Results: We identified a single X chromosome (45,X) in 113 cases. In 58 additional cases (31%), other mosaic cell lines were present, including isochromosomes (16%), rings (5%), and Xp deletions (8%). The remaining cases were mosaic for monosomy X and normal male or female cell lines. Array-based models of X chromosome structure were compatible with karyotypes in 104 of 116 comparable cases (90%). We found that the SNP array data did not detect X-autosome translocations (three cases) but did identify two derivative Y chromosomes and 13 large copy-number variants that were not detected by karyotyping.

Conclusion: Our study is the first systematic comparison between the two methods and supports the utility of SNP array genotyping to address clinical and research questions in Turner syndrome.

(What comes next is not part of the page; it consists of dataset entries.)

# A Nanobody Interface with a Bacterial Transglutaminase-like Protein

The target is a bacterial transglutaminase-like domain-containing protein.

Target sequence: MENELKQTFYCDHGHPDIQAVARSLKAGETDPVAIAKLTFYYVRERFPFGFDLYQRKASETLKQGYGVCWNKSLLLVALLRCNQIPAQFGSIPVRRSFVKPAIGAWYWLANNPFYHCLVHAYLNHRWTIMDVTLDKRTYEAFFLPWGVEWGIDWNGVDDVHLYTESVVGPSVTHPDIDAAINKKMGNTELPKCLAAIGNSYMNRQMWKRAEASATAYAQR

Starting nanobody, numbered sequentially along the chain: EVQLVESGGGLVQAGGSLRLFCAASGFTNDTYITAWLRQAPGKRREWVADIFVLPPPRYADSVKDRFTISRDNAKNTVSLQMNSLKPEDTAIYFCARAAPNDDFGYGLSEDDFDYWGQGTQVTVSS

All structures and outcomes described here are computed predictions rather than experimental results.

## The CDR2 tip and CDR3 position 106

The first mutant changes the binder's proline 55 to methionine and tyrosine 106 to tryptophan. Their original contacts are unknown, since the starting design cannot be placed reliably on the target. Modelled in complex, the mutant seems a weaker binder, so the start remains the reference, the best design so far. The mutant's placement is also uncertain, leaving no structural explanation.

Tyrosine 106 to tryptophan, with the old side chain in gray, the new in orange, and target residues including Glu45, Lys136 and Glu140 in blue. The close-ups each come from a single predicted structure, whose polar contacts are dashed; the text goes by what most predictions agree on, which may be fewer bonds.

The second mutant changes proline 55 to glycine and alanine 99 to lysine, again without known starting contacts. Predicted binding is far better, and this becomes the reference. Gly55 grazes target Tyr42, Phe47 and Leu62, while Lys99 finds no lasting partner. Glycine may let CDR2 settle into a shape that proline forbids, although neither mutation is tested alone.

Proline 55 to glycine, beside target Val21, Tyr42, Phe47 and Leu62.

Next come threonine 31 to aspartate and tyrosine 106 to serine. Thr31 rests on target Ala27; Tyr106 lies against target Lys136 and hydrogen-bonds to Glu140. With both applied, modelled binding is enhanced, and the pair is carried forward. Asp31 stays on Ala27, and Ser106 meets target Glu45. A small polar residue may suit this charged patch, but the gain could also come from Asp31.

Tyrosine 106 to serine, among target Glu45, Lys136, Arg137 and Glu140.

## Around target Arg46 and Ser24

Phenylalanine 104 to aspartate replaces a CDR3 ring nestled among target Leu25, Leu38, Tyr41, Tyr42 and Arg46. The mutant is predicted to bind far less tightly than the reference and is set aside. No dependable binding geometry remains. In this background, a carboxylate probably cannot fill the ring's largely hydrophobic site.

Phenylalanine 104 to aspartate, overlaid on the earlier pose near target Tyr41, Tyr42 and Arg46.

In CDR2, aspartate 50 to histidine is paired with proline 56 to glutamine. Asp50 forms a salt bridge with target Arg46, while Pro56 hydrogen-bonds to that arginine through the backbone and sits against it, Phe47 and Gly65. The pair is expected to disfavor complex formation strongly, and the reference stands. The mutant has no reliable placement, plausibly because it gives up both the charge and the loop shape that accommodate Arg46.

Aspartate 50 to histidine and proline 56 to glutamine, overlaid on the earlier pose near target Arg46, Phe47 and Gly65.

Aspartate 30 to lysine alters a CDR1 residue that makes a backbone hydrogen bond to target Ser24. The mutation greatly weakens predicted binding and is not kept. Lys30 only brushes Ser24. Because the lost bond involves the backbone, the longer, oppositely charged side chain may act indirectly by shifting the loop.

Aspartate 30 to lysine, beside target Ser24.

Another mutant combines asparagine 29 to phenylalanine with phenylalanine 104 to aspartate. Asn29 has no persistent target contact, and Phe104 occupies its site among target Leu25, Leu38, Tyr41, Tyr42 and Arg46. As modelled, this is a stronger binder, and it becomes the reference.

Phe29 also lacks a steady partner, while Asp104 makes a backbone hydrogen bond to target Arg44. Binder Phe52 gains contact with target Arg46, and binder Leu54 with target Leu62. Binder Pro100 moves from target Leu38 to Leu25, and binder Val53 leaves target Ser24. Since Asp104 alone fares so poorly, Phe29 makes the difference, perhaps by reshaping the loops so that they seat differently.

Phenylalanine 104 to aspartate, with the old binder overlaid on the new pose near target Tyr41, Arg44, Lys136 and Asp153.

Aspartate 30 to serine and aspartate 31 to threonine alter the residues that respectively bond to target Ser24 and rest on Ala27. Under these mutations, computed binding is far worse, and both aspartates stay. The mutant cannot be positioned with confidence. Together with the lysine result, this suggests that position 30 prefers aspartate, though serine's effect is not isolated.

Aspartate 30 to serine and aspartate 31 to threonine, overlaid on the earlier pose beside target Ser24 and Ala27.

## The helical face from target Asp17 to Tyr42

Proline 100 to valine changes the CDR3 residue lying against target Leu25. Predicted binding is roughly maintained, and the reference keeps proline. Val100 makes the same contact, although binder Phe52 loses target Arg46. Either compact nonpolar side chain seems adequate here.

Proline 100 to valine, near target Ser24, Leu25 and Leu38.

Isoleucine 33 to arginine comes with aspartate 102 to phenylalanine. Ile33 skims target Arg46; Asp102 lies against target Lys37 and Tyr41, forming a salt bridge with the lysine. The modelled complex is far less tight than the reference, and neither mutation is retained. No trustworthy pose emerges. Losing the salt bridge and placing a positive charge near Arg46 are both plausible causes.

Conflict of interest statement

CONFLICTS OF INTEREST

S.P. Nothing to disclose

D.G. Nothing to disclose

D.M.M. Nothing to disclose

C.L.M Nothing to disclose

M.S Nothing to disclose

C.A.B Nothing to disclose

Figures

Figure 1

SNP array genotypes of two TS cases illustrate the computation of X chromosome structure. B allele frequencies (BAF) are plotted on the upper panel and corresponding LogR ratios (LRR) on the lower panel. Mean values are indicated by red lines. Positive LRR values represent copy gains and negative LRR values represent copy losses. The X chromosome model corresponding to these values is illustrated on the right. Xp is white, Xq is black and centromeres are oval. A. A TS case with 46,X,idic(X)(p11). Homozygosity and mean LRR of −0.41 indicate segmental monosomy of Xpter-Xp11.22. The abrupt increase of LRR to 0.26 and division of BAF into four tracks (1.00, 0.66, 0.34, 0) indicate trisomy of Xp11-Xqter. B. A TS case with 46,X,del(X)(p11.3). Homozygosity and mean LRR of −0.39 indicate segmental monosomy of Xpter-Xp11.3. The abrupt increase of LRR to and division of BAV into three tracks (1.00, 0.50, 0) indicate two copies of Xp11.3-Xqter. A mosaic such as 45,X[50]/46,X,i(X)(p11.3)[50] would appear similar to 46,X,del(X)(p11.3) in the array data, but could be distinguished from the deletion by combined analysis of B-allele frequencies and LogR ratios.

Figure 2

Location of 20 isochromosome breakpoints in Xp11.22-Xp11.1 in relation to an ideogram of the X chromosome with the highlighted region and previously mapped low copy repeat sequences (blue rectangles). The breakpoints cluster in a region between 52 and 56 Mb as previously shown by Koumbaris et al. The array that was used in this study has an average maximum resolution of 8000 base pairs.